Sempat Membaik, Harga Sawit Kembali Terjun Bebas
Jambi, Mediator
Pasca pencabutan larangan ekspor minyak sawit mentah (CPO) dan turunannya pada 23 Mei lalu, harga sawit terkerek naik perlahan-lahan hingga menyentuh kisaran angka Rp 1.800 perkilonya. Namun saat ini harga sawit kembali terjun bebas dikisaran harga seribu rupiah. Petani pun kembali bersiap “gantung dodos” berharap harga kembali naik.
Panitia Penetapan Harga TBS Sawit Dinas Perkebunan Provinsi Jambi, Putri Rainun, melalui keterangan persnya merilis harga minyak sawit mentah (Crude Palm Oil/CPO) di Jambi pada periode 10-16 Juni 2022 kembali mengalami penurunan senilai Rp331 dari Rp11.070 menjadi Rp10.739 per kilogram, sedangkan Tanda Buah Segar (TBS) sawit juga turun Rp99 dari Rp2.040 jadi Rp1.941 per kilogram.
“Sementara itu untuk harga inti sawit pada periode kali ini juga mengalami penurunan Rp25 dari Rp6.537 per kilogram menjadi Rp6.512 per kilogram,” kata dia dalam rilisnya.
Penetapan harga CPO, TBS, dan inti sawit, merupakan kesepakatan tim perumus dalam satu rapat yang dihadiri para pengusaha koperasi dan kelompok tani sawit setempat dan berdasarkan peraturan menteri dan peraturan gubernur.
Berikut selengkapnya, harga TBS untuk usia tanam tiga tahun yang ditetapkan untuk periode kali ini adalah Rp1.941 per kilogram, usia tanam 4 tahun Rp2.061 per kilogram, usia tanam 5 tahun Rp2.157 per kilogram, usia tanam 6 tahun Rp2.248 per kilogram, dan usia tanam 7 tahun Rp2.305 per kilogram.
Kemudian untuk usia tanam 8 tahun senilai Rp2.353 per kilogram, usia tanam 9 tahun Rp2.400 per kilogram, usia tanam 10 sampai dengan 20 tahun Rp2.471 per kilogram, usia 21 hingga 24 tahun Rp2.395 per kilogram dan di atas 25 tahun Rp2.283 per kilogram.
Kondisi ini membuat sejumlah petani kembali mengeluh dan terpaksa kembali “gantung dodos” agar tidak mengalami kerugian yang lebih besar lagi.
“Harga sawit sempat membaik pasca pencabutan larangan eksport , sekarang kembali turun, padahal kita butuh uang untuk menghadapi hari raya Qurban.

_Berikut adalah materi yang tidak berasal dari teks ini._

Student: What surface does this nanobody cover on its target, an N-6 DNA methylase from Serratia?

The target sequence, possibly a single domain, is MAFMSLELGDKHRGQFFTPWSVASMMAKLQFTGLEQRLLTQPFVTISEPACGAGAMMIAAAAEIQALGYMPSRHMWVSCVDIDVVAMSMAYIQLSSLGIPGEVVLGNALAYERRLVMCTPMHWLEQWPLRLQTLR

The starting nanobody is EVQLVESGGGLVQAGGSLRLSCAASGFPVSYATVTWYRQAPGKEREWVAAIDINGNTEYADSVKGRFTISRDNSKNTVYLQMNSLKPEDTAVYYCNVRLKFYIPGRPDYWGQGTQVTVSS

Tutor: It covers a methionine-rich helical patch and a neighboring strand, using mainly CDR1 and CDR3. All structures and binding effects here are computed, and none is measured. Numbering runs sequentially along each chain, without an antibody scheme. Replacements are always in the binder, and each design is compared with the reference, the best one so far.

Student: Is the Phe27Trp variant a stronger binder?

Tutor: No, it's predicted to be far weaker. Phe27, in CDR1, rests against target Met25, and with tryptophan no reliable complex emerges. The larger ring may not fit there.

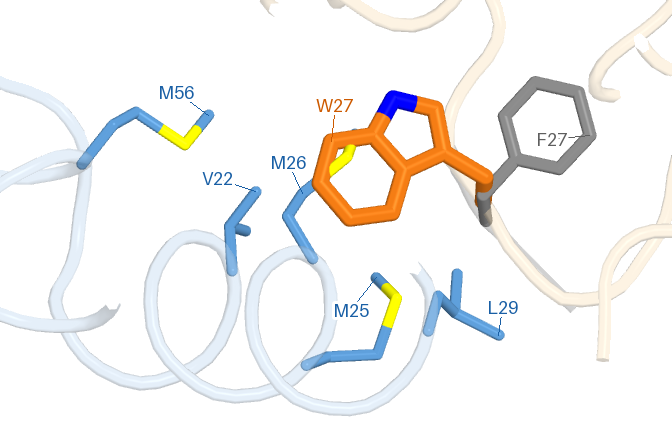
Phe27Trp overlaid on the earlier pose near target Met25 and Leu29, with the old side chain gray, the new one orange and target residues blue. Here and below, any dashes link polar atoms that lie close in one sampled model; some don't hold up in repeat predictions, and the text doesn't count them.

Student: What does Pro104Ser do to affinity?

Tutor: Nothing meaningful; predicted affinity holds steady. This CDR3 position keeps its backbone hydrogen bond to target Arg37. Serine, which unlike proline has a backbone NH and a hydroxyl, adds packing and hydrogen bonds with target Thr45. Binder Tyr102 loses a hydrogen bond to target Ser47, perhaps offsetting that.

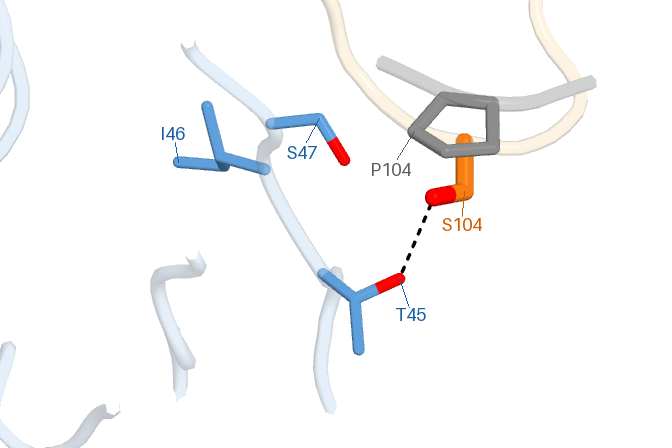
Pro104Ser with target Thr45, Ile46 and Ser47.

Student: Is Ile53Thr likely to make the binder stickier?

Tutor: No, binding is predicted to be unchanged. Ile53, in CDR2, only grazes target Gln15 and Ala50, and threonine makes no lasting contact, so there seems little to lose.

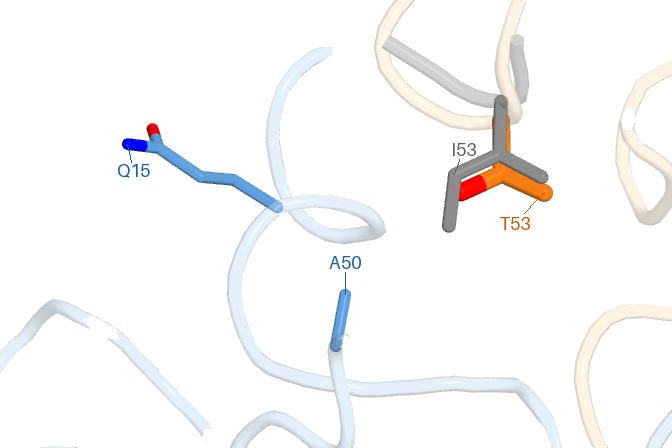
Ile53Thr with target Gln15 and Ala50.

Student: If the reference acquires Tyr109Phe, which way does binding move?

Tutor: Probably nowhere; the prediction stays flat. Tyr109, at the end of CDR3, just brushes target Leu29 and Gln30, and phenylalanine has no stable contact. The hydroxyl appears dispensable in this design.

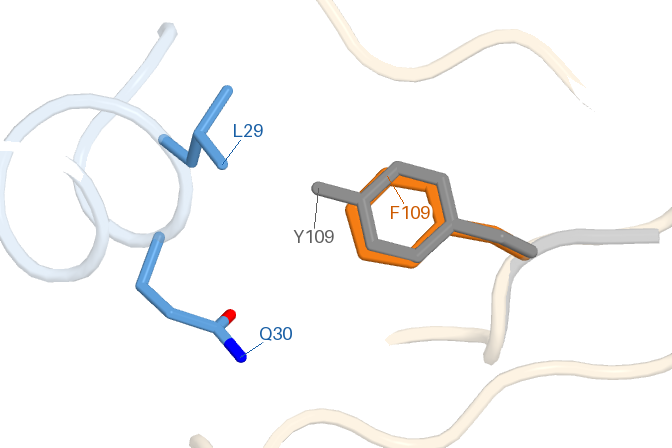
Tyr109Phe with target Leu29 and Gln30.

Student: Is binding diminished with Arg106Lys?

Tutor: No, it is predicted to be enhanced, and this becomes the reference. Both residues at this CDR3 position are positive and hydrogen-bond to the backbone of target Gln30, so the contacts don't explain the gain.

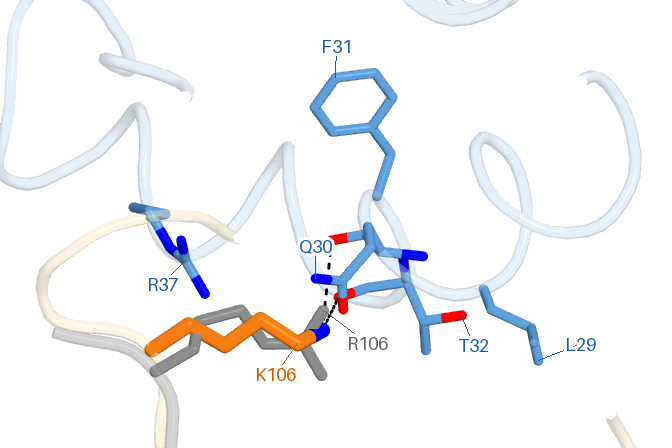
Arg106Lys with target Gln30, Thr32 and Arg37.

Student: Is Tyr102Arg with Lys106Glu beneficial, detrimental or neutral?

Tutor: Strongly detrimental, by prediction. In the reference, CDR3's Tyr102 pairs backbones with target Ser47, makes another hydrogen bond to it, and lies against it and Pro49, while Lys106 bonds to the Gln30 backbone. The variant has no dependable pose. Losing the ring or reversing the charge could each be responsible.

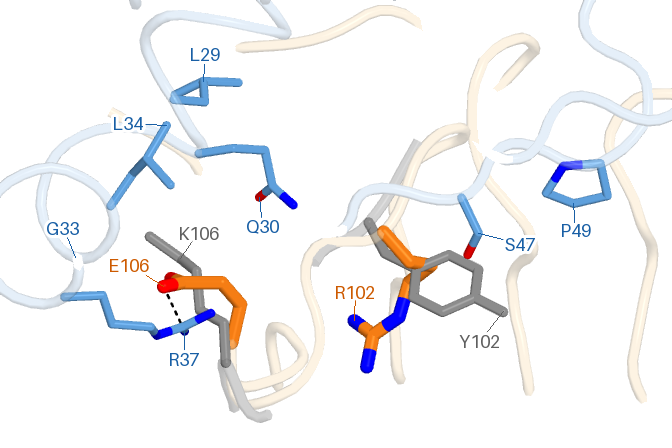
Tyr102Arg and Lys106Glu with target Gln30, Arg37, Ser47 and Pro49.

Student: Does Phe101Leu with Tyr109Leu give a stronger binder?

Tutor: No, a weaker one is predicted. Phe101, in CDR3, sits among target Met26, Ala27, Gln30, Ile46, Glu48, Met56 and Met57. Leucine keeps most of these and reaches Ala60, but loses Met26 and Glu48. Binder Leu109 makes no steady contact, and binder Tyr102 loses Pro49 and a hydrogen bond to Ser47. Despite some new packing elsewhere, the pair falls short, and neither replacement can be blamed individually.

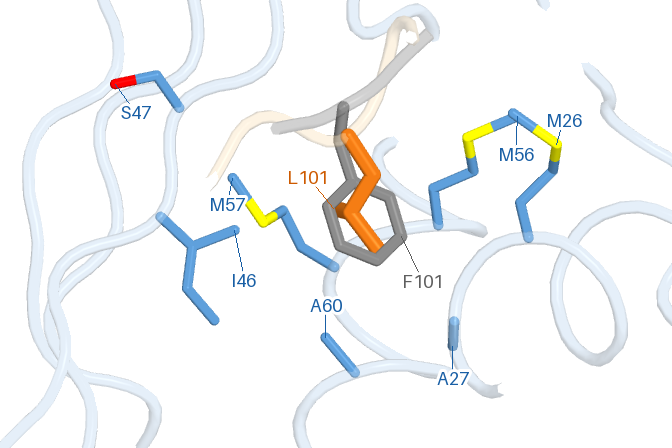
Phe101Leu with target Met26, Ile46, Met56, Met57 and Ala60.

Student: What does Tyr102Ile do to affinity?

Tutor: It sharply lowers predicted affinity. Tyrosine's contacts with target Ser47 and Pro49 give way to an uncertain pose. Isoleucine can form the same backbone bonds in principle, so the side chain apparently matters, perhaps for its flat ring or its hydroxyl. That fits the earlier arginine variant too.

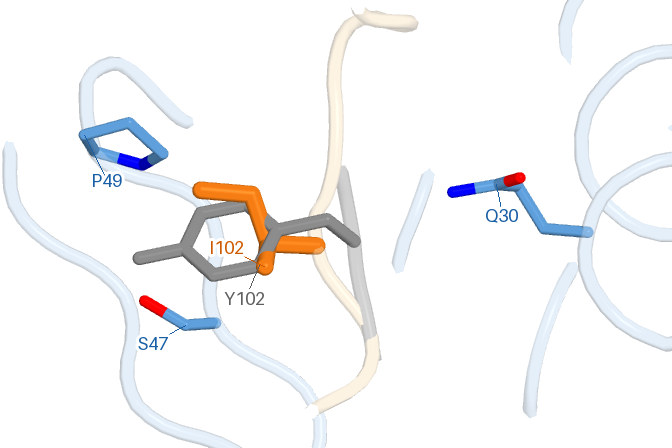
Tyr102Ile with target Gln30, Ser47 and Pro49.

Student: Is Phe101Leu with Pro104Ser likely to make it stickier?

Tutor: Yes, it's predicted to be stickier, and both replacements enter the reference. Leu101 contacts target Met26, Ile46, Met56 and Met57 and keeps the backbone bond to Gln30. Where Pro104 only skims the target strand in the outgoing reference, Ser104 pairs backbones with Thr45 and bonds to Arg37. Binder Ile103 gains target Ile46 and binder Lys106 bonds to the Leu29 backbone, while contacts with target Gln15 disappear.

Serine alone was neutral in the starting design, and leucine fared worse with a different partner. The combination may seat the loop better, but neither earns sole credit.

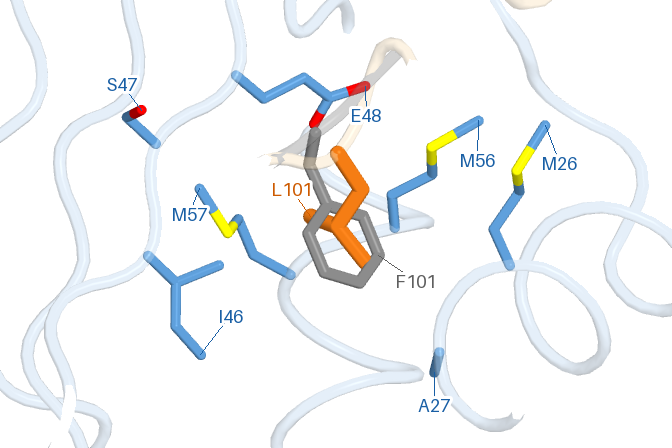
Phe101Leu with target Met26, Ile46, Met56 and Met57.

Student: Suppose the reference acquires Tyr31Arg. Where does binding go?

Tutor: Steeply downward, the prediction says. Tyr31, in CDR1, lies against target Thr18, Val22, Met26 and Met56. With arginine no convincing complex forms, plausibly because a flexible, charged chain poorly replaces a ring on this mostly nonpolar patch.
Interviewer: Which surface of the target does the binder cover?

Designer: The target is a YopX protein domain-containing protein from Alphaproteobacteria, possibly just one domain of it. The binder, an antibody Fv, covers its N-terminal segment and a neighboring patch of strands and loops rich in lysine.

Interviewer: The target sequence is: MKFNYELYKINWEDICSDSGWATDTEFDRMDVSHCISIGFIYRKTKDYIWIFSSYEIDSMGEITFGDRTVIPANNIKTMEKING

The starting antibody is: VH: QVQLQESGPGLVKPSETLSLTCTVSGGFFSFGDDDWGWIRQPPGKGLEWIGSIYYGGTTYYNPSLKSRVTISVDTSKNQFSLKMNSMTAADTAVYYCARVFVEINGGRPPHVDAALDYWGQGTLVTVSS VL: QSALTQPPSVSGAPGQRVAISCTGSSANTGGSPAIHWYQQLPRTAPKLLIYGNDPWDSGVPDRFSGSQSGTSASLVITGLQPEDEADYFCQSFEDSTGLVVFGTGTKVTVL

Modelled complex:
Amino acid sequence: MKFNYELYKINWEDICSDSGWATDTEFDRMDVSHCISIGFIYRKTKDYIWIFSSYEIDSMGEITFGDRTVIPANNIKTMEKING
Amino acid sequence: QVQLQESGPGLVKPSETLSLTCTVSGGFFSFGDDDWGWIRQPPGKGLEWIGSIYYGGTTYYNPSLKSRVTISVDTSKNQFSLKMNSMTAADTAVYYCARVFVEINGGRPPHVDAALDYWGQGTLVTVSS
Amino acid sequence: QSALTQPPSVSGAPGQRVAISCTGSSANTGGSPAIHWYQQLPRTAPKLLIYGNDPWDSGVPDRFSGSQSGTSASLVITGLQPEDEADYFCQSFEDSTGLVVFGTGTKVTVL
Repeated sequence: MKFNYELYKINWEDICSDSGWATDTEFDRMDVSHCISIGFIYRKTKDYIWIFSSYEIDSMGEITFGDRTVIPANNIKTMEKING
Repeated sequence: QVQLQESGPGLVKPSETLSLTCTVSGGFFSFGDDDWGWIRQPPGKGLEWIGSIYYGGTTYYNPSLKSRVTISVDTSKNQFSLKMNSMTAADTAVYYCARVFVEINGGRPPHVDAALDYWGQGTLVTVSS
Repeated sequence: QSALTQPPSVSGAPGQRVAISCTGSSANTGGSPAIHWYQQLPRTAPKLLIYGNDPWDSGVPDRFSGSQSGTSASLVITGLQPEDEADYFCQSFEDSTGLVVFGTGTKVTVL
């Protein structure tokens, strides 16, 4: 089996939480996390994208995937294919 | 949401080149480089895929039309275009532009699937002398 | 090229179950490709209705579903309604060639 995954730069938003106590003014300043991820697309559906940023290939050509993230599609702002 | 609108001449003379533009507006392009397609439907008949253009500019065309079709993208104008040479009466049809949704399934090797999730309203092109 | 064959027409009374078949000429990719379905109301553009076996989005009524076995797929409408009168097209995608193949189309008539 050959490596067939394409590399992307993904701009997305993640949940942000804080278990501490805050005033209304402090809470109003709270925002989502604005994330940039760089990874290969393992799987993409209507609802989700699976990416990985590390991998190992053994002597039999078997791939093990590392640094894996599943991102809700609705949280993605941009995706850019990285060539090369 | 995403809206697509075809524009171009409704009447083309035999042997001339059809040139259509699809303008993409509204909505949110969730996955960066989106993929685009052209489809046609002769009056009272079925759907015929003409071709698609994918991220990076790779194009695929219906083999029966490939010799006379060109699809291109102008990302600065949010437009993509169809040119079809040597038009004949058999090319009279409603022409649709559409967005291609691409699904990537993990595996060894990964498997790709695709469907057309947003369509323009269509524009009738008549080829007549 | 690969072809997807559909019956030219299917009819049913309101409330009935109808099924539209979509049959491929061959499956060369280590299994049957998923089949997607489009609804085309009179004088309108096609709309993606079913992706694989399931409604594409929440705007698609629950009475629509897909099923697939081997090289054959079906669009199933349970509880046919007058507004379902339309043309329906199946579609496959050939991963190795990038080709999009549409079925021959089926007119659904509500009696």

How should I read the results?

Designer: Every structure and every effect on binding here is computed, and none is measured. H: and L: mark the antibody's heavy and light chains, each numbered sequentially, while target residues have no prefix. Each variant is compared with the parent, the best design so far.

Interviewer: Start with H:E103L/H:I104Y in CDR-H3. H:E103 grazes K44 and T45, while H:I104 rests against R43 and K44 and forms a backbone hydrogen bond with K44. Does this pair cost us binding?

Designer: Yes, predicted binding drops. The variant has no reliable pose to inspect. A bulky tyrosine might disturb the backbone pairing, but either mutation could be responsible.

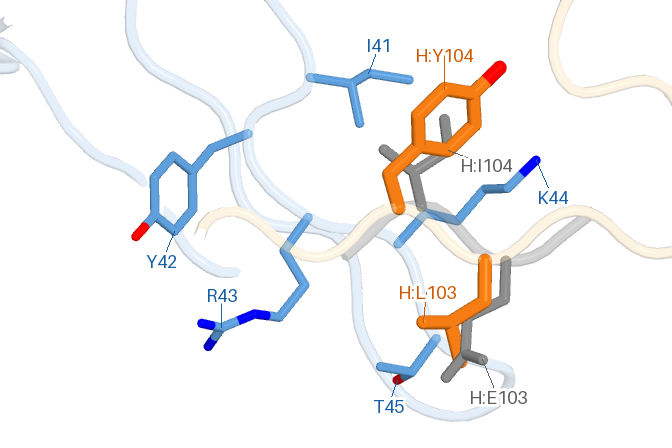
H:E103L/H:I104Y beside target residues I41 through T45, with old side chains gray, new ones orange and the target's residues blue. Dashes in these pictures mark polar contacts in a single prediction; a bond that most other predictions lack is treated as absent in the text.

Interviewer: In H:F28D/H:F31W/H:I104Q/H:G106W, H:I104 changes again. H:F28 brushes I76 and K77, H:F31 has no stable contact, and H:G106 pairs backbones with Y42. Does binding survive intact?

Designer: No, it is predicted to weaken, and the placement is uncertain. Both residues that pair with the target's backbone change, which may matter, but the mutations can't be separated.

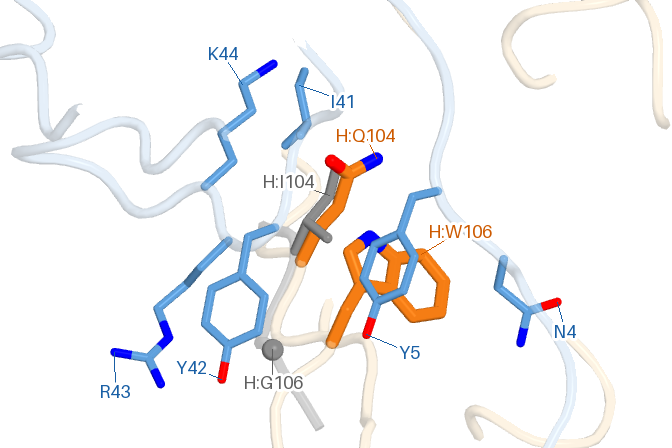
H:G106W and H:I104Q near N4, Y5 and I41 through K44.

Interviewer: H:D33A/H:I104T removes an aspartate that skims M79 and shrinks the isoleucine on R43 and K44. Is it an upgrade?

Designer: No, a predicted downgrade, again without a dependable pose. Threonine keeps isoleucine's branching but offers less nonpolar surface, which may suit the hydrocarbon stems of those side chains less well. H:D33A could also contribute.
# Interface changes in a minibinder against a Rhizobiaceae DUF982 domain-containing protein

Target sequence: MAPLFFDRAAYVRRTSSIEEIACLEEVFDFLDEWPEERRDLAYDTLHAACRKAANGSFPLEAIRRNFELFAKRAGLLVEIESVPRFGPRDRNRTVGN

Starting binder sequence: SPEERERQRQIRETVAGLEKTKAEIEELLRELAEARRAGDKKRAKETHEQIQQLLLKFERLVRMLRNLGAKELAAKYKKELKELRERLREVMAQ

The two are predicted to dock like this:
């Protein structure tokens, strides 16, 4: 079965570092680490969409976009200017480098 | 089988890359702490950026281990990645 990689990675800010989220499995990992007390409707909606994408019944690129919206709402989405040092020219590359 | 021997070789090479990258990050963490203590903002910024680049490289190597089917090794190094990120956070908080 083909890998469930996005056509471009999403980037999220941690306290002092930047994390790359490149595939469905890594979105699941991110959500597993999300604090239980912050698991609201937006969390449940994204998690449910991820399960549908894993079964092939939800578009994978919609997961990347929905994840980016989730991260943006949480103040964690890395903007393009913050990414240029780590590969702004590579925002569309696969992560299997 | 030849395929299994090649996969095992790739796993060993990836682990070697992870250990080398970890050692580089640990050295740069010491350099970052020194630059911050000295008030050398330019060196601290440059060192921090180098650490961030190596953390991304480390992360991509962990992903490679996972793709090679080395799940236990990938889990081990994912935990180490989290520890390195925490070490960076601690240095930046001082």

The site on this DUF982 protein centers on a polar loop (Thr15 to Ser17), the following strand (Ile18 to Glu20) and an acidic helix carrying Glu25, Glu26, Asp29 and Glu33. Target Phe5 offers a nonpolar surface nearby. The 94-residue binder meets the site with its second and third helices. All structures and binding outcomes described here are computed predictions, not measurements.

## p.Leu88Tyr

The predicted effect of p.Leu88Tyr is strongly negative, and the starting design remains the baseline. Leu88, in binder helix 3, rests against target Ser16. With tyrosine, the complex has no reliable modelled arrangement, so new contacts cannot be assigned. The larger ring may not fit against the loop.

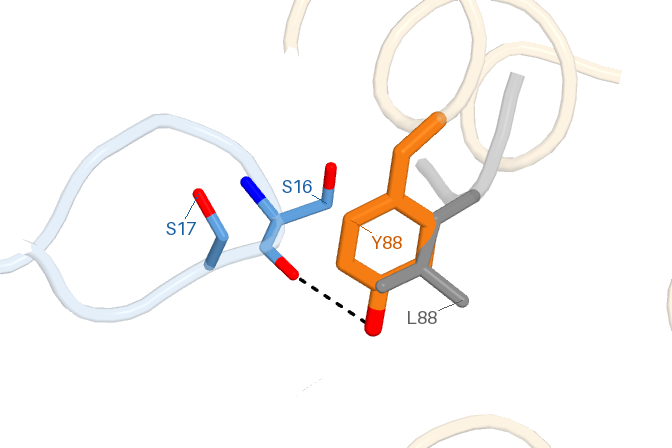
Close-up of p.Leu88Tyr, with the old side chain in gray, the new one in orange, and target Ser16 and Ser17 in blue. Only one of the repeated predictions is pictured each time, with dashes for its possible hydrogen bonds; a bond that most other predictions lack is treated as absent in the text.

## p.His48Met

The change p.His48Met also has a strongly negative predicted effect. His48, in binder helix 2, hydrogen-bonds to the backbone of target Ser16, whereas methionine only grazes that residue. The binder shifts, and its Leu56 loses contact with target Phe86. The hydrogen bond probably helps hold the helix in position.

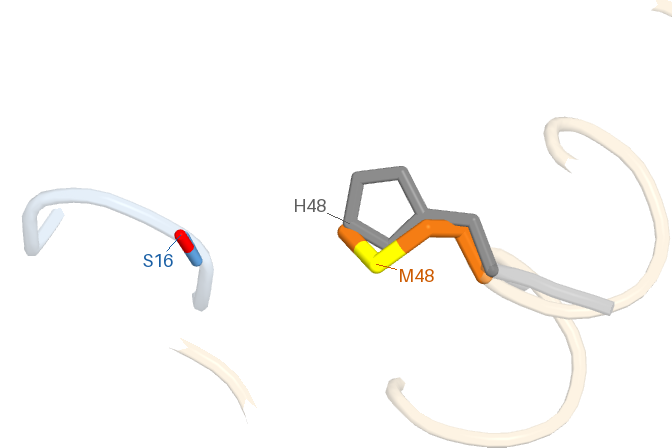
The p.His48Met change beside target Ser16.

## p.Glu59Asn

Belum lagi kita juga harus bayar upah potong, angkut-angkut dan juga bensin mobil. Semua kan mau lebaran, sementara sawit dak ada hargonyo. Sementara harga-harga kebutuhan pokok justru naik. Double mumet lah,” kata Muhammad, warga Sekernan, sembari tersenyum kecut.
Untuk menekan kerugian yang lebih besar, Muhammad berserta petani sawit lainnya akhirnya membiarkan buah kelapa sawit rontok di batang alias tidak di panen.
“Kemarin harganya memang sudah mulai naik tapi belum cocok hanya habis untuk biaya panen saja. Jadi kami belum lagi panen. Tunggu sampai harga dua ribuan seperti didaerah lain, baru kami mulai panen lagi,” katanya.
Tidak hanya petani, keluhan juga datang dari pemegang Delivery Order (DO) sawit yang mengaku klimpungan karena saat membeli dari petani harganya tinggi namun setelah di setor ke pabrik ternyata harga jual anjlok drastis.
“Belum lagi upah biaya bongkar muat sawit ke mobil, bensin, dan biaya lain untuk menampung sawit. Sekarang kami menunggu informasi pencairan dari pabrik, kalau belum ada info pencairan kita belum berani bayaran takut nambok dan tambah rugi lagi,” katanya.
Meskipun demikian, Ia mengaku tetap menerima sawit dari petani, tentunya dengan harga yang berlaku saat ini. Ia juga menambahkan jika jumlah sawit dari petani jauh berkurang lantaran petani banyak yang masih enggan memanen sawitnya.